Pseudoxanthoma elasticum (PXE) is a rare inherited disease of connective tissue causing fragmentation and mineralization of elastic fibers that primarily affects the skin, retina, and cardiovascular system [1]. Classically it is characterized by multiple asymptomatic small (1–5 mm in size), yellowish coalescing papules that are symmetrically distributed on the neck and flexural body areas, such as the axillae, antecubital fossae, periumbilical, inguinal and popliteal areas [2].

Periumbilical perforating pseudoxanthoma elasticum (PPPXE) is considered a localized variant of inherited PXE based on the presence of angioid streaks (22% of cases) and flexural lesions [3]. Some believe it to be an acquired dermatosis secondary to cutaneous trauma caused by multiple pregnancies, obesity, and multiple abdominal surgeries or trauma resulting in elastic fiber degeneration in these patients [4,5]. Sapadin et al considered PPPXE a bridge between the pure acquired form and the pure inherited form [6]. We report on a case of acquired PPPXE with dermoscopic features.

Case Presentation

A 68-year-old multiparous woman presented with multiple yellowish, asymptomatic periumbilical lesions. The lesions had appeared two years ago and had slowly enlarged to form yellowish papules coalescing to form a plaque along with a few red-brown colored papules with central keratotic material (Figure 1).

Figure 1

Periumbilical yellowish-white plaque with reddish brown keratotic papules at the periphery. [Copyright: ©2018 Jha et al.]

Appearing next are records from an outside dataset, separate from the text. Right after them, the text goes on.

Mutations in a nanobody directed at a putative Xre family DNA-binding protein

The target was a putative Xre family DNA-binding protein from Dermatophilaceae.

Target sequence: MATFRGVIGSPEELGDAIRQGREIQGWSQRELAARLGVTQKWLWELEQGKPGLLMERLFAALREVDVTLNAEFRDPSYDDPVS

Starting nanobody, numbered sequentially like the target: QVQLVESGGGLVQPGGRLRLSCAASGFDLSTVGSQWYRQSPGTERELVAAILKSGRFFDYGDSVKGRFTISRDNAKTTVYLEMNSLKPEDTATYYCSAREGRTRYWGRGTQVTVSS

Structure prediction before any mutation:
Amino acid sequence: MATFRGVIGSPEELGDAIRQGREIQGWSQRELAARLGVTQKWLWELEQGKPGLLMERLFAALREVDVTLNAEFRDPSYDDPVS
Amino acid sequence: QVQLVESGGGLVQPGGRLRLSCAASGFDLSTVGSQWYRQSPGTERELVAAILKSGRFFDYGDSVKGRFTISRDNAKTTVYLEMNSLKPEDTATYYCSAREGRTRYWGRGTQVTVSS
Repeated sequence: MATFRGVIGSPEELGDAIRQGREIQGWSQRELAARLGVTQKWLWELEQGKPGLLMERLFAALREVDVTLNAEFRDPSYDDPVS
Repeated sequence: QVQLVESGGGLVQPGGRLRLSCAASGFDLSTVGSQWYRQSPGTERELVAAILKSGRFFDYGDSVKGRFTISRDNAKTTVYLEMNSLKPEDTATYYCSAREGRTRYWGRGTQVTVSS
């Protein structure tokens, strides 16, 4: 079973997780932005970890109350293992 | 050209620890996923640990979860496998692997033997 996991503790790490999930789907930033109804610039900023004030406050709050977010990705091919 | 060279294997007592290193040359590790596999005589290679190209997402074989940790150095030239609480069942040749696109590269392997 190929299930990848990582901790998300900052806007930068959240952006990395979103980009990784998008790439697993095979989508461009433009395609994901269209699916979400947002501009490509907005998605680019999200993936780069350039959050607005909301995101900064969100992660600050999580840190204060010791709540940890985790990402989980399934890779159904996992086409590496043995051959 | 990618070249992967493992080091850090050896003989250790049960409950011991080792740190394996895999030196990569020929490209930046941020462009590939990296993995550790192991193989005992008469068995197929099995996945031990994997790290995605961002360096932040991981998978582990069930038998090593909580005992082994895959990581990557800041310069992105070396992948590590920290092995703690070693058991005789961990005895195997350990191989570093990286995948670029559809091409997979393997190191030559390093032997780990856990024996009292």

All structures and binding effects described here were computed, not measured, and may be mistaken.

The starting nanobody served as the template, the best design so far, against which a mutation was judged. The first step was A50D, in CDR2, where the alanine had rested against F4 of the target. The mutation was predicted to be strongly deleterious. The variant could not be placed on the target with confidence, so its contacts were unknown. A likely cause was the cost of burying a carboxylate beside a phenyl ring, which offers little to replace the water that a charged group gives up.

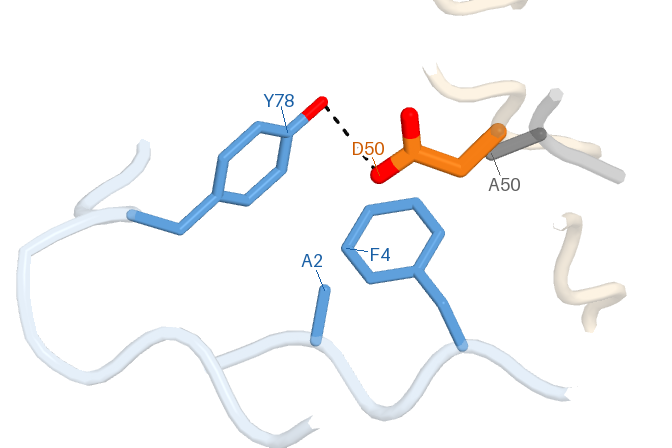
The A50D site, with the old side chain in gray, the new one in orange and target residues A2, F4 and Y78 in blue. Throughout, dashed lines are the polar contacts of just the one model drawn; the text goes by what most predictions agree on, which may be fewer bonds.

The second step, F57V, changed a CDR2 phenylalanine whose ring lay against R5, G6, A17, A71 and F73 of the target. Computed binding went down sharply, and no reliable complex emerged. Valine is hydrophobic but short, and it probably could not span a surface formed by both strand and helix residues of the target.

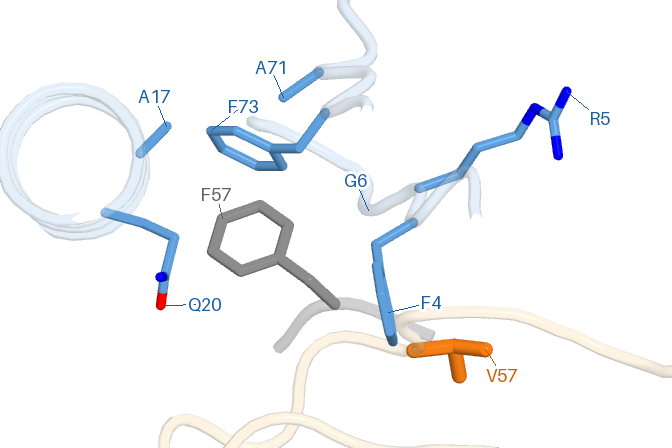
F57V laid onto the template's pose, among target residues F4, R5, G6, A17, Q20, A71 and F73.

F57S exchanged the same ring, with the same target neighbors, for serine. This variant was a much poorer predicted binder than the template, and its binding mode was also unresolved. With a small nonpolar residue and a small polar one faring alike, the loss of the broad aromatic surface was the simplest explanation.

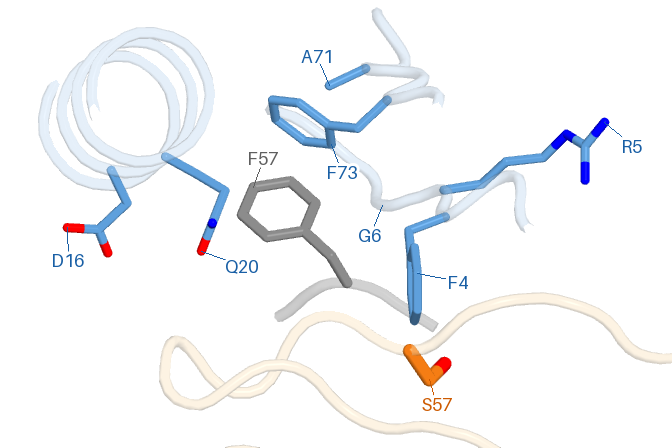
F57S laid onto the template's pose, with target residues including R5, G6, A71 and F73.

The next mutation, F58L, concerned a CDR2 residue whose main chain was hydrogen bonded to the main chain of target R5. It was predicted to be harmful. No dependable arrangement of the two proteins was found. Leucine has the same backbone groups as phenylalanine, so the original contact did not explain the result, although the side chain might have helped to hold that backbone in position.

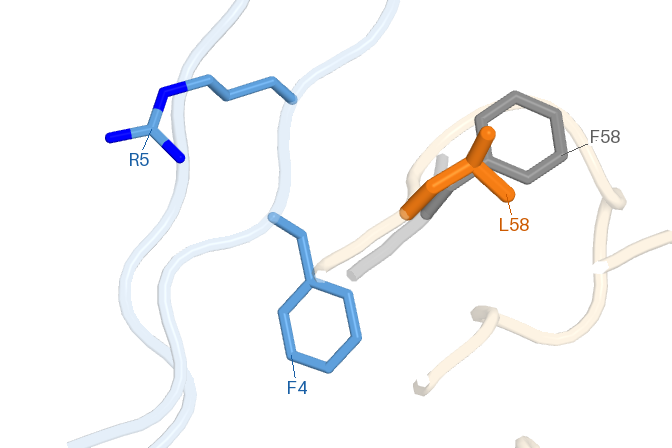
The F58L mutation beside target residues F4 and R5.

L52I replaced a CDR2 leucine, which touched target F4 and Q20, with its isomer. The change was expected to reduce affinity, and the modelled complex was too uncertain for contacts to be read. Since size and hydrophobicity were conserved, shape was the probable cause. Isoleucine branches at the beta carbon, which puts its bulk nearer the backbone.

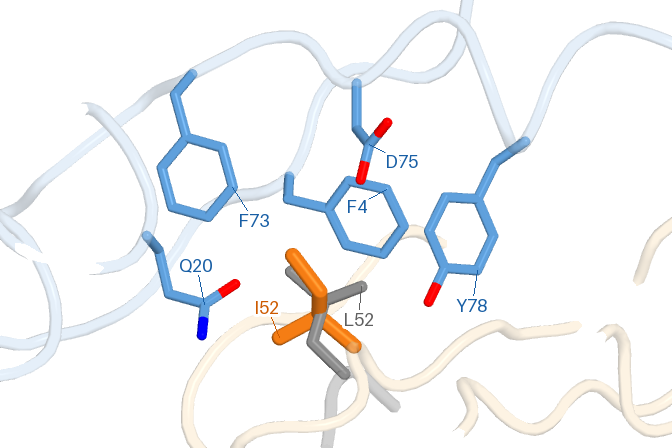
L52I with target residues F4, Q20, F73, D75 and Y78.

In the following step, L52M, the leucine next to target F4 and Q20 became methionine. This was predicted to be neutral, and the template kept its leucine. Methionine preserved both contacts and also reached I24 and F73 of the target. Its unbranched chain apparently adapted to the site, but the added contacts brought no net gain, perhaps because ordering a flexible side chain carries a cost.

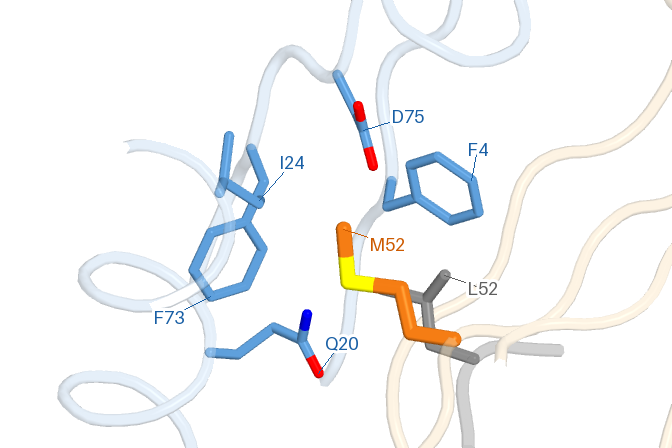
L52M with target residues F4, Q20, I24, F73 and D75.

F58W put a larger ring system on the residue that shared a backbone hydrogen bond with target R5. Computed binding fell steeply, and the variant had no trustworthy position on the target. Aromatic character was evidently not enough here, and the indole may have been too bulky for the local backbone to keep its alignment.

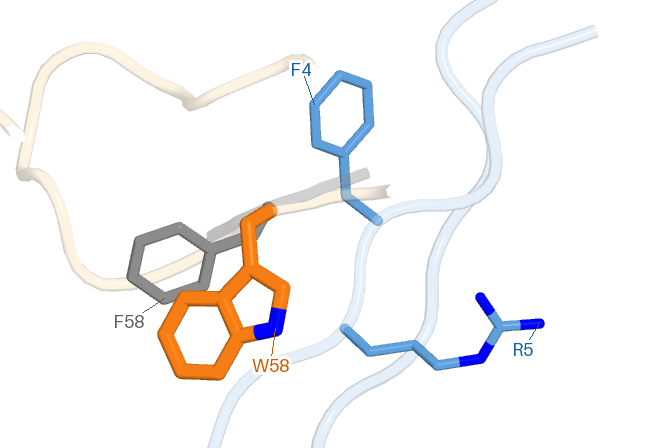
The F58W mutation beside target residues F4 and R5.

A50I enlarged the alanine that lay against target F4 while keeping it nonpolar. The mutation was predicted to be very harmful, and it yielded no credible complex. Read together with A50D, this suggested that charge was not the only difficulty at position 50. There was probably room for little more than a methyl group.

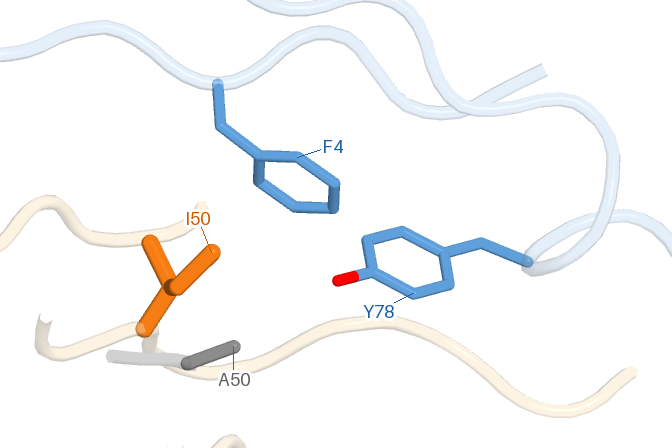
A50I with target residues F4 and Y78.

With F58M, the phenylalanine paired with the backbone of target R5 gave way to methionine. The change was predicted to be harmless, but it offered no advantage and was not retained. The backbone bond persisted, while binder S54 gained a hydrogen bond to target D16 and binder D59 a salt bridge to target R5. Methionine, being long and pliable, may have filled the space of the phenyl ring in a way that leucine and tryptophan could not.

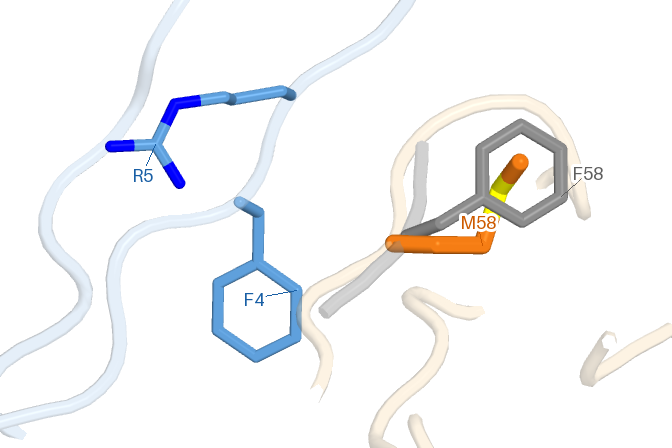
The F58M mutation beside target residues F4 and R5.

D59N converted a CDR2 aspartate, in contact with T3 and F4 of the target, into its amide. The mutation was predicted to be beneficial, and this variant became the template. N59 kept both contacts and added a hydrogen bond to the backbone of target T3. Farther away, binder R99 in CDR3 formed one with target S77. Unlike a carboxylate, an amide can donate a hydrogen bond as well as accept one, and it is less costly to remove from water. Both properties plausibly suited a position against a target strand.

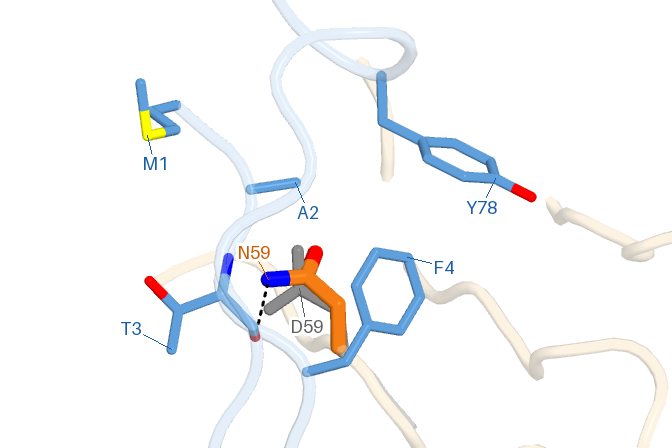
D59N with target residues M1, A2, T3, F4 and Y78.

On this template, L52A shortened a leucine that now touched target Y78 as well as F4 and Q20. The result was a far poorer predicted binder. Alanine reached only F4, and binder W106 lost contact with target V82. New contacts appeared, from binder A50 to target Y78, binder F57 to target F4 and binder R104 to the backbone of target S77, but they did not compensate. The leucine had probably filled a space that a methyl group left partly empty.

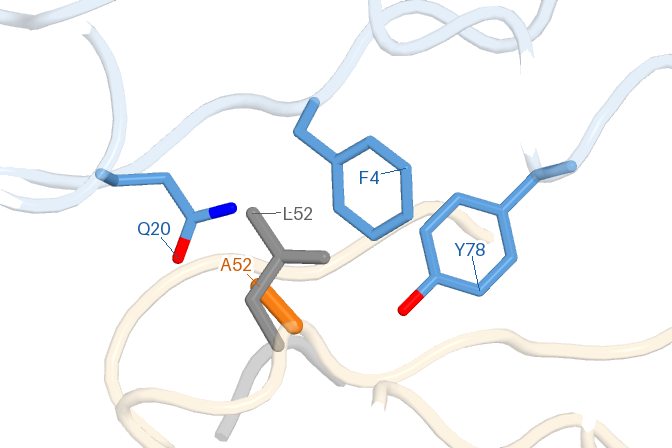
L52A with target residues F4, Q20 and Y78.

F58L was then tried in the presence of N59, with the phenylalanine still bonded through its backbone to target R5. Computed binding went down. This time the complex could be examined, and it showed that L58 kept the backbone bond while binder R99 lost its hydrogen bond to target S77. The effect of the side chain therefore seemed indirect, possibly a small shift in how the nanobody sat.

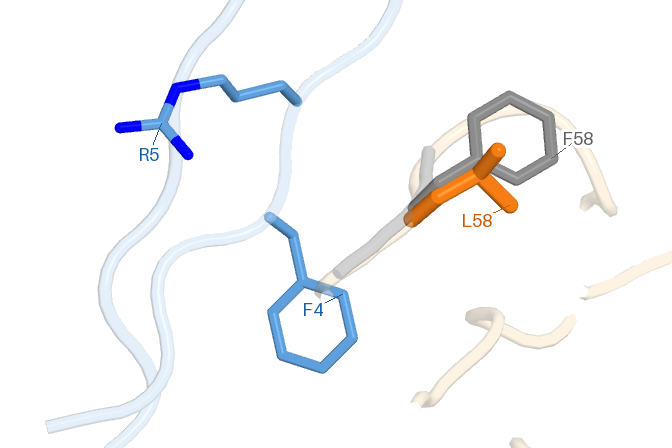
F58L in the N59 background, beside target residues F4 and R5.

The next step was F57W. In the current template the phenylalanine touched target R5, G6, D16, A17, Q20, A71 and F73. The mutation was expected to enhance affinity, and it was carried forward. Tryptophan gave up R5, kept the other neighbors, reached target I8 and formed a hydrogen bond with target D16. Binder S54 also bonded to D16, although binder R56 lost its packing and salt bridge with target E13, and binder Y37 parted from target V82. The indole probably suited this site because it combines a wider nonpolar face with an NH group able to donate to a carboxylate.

There was no history of similar disease in the family. There was no history of any abdominal surgery. On examination, the patient was obese and had no evidence of any associated systemic disease. On cutaneous examination, multiple yellowish, asymptomatic periumbilical papules and plaques were present with few red-brown colored papules. Dermoscopy (polarized, 10x, Dermlite DL 4; 3Gen, San Juan Capistrano, CA) revealed yellowish brown structureless areas along with semicircular, curved/serpiginous yellowish-brown lines, with few linear vessels along with a keratotic plug with central crater (Figure 2 A, B). On histopathology the yellowish papule showed an increased number of elastic fibers in the upper and mid reticular dermis. The elastic fibers were fragmented and curled giving the appearance of raveled wool. A focus of calcification was also seen (Figure 3). Histological examination was consistent with the diagnosis of PPPXE. Cardiologic evaluation (normal electrocardiogram and echocardiogram) and ophthalmoscopic examination did not show any changes. Routine laboratory tests and serum lipid profile were all within normal range.

Figure 2

(A) Dermoscopy (polarized, 10x) showed yellowish brown structureless areas along with semicircular, curved/serpiginous yellowish-brown lines, with few linear vessels. (B) Dermoscopy (polarized, 10x) showed yellowish brown structureless areas along with semicircular, curved/serpiginous yellowish-brown lines with few linear vessels and keratotic plug with central crater. [Copyright: ©2018 Jha et al.

Figure 3

The elastic fibers are fragmented and curled giving appearance of raveled wool with a focus of calcification. (H&E, 40x). [Copyright: ©2018 Jha et al.]

Discussion

The term PPPXE was first used in 1979 by Hicks [4]. Earlier it was described as pseudoxanthoma elasticum (PXE) with coexisting elastosis perforans serpiginosa (EPS). Lund and Gilbert were the first to establish it as a separate entity [7]. The term “localized acquired cutaneous pseudoxanthoma elasticum” was also proposed, as PPPXE was believed to be “acquired” and lacked “systemic involvement.” [8] Recently, the term “perforating calcific elastosis (PCE)” has been suggested to describe this condition [9]. On dermoscopy, a yellowish hue may be due to the elastolysis of elastic fibers or the presence of calcium deposits as in PXE [10,11]. There is no established treatment of PPPXE. Dietary calcium restriction (800 mg/day) and oral phosphate binder have been reported to have significant clinical improvement in PXE [12]. These treatment modalities may be tried in PPPXE, as the pathological process involved in PXE and PPPXE is similar. We report PPPXE with calcinosis cutis in a rare presentation along with dermoscopic findings.